Мэтт ухмыльнулся, глядя на серьезную физиономию приятеля, жаждущего просветления.
– Да ведь все вокруг фигня, старик. Полная фигня.
– ЭГЕ-ГЕЙ!
Они подождали эха и снова загоготали. Эти парни часами торчали на балконе наверху и пугали прохожих.

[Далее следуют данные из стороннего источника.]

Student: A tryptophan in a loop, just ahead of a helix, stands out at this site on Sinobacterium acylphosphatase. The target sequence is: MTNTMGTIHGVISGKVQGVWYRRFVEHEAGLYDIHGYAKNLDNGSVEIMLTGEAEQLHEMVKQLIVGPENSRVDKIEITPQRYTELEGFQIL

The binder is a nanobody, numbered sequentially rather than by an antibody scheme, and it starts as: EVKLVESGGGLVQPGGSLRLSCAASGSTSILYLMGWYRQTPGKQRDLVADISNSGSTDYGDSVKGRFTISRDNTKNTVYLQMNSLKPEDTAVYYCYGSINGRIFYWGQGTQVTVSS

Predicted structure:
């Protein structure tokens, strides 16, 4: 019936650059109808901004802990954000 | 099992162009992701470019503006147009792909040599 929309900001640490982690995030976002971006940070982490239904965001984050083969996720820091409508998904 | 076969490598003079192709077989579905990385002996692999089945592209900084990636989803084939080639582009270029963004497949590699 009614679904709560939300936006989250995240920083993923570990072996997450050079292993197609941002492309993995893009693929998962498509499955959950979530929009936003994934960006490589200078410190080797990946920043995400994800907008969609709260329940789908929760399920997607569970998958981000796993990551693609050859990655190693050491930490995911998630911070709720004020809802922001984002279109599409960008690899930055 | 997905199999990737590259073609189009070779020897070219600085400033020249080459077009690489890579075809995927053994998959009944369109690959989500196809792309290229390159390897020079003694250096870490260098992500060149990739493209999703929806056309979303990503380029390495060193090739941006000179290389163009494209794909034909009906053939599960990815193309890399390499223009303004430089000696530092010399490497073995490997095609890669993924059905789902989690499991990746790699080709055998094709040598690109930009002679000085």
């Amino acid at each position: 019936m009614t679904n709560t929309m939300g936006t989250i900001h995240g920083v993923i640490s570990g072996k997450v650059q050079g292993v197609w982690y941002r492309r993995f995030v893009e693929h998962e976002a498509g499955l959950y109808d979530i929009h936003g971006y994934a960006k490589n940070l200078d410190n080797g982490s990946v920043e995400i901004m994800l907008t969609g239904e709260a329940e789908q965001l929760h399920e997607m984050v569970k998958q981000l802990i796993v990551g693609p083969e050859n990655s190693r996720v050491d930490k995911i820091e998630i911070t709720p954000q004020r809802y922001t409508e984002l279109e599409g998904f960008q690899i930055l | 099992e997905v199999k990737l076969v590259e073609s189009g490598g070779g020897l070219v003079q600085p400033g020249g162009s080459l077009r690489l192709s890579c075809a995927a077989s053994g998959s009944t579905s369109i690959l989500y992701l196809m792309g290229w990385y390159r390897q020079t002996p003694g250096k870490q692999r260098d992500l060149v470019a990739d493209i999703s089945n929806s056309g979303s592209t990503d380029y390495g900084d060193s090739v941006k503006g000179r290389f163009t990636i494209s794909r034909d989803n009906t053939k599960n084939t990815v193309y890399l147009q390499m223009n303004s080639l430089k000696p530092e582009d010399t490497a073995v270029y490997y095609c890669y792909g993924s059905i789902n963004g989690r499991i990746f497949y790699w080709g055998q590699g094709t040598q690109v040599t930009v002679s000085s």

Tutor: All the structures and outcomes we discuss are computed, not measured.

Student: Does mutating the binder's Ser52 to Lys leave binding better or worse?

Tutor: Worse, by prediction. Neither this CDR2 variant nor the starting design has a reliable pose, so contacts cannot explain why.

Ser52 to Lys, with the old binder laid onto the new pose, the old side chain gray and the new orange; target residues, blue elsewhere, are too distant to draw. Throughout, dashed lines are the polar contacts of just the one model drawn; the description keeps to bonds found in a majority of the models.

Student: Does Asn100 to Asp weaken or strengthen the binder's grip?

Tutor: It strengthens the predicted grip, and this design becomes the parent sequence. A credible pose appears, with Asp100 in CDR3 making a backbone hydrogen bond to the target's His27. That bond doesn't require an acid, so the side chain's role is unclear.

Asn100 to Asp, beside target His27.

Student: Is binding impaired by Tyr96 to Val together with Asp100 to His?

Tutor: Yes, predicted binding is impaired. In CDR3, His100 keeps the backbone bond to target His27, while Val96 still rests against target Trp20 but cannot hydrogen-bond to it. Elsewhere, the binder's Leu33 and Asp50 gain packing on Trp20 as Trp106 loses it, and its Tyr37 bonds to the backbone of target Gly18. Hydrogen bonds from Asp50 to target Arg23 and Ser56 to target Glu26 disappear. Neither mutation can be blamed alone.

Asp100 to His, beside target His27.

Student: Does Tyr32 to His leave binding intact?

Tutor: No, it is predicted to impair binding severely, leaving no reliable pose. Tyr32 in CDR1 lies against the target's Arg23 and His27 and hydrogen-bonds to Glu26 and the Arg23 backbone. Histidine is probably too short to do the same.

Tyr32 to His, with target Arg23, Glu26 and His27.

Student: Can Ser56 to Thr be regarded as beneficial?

– ЭЙ! ХТО ЕТО ТАМ ИДЕТ? ДРУГ ИЛИ ВРАГ?
– ИТАЛЬЯШКА ИЛИ ЛАТИНОС?
Они еле ворочали языками, вдоволь насмеявшись над собственными хохмами. Наконец, после долгого невразумительного блеянья, они обнаружили, что эхо, ступенчато отражаясь от полукруга корпусов гостиницы, возвращается к ним. Они были в восторге.
– ЛАТИ-И-ИНОС! ЛАТИ-И-НО-ОС! ЛАТИНОС, ИДИ-КА СЮДА И ВОЗЬМИ ПЕСЕТУ!
Смешки. Затем, на той же самой ноте, они выпустили на волю все свое остроумие:
– ЛАТИНОС! ЛА-ТИИИ-НОС! ЛЯГУШАТНИКИ, ЛАТИНОСЫ И МАКАРОННИКИ ОКРУЖАЮТ!
Они буквально умирали от смеха. Шон услышал, как снизу им закричали девушки.
– Успокойтесь, парни!
– ЛУЧШЕ ИДИ СЮДА, ДЕТКА, И СДЕЛАЙ ТАК, ЧТОБЫ Я ВОЗБУДИЛСЯ!
Похотливый смех девчонок подначивал крикуна.
– ВСЮ НОЧЬ СТОЯТЬ БУДЕТ!
– Одни обещания.
– ИДИ К НАМ, ШЛЮШКА!
Другой голос:
– И ТАЩИ СЮДА СВОЮ БЛЯДСКУЮ ПОДРУЖКУ!
– ТОКА ШТОП ОНА НА САМОМ ДЕЛЕ БЫЛА БЛЯДСКОЙ!
– Готовьтесь, мальчики!
Чурбанье снова загоготало, захлопало в ладоши и задвигало мебель. Под громкие возгласы одобрения разбилась бутылка.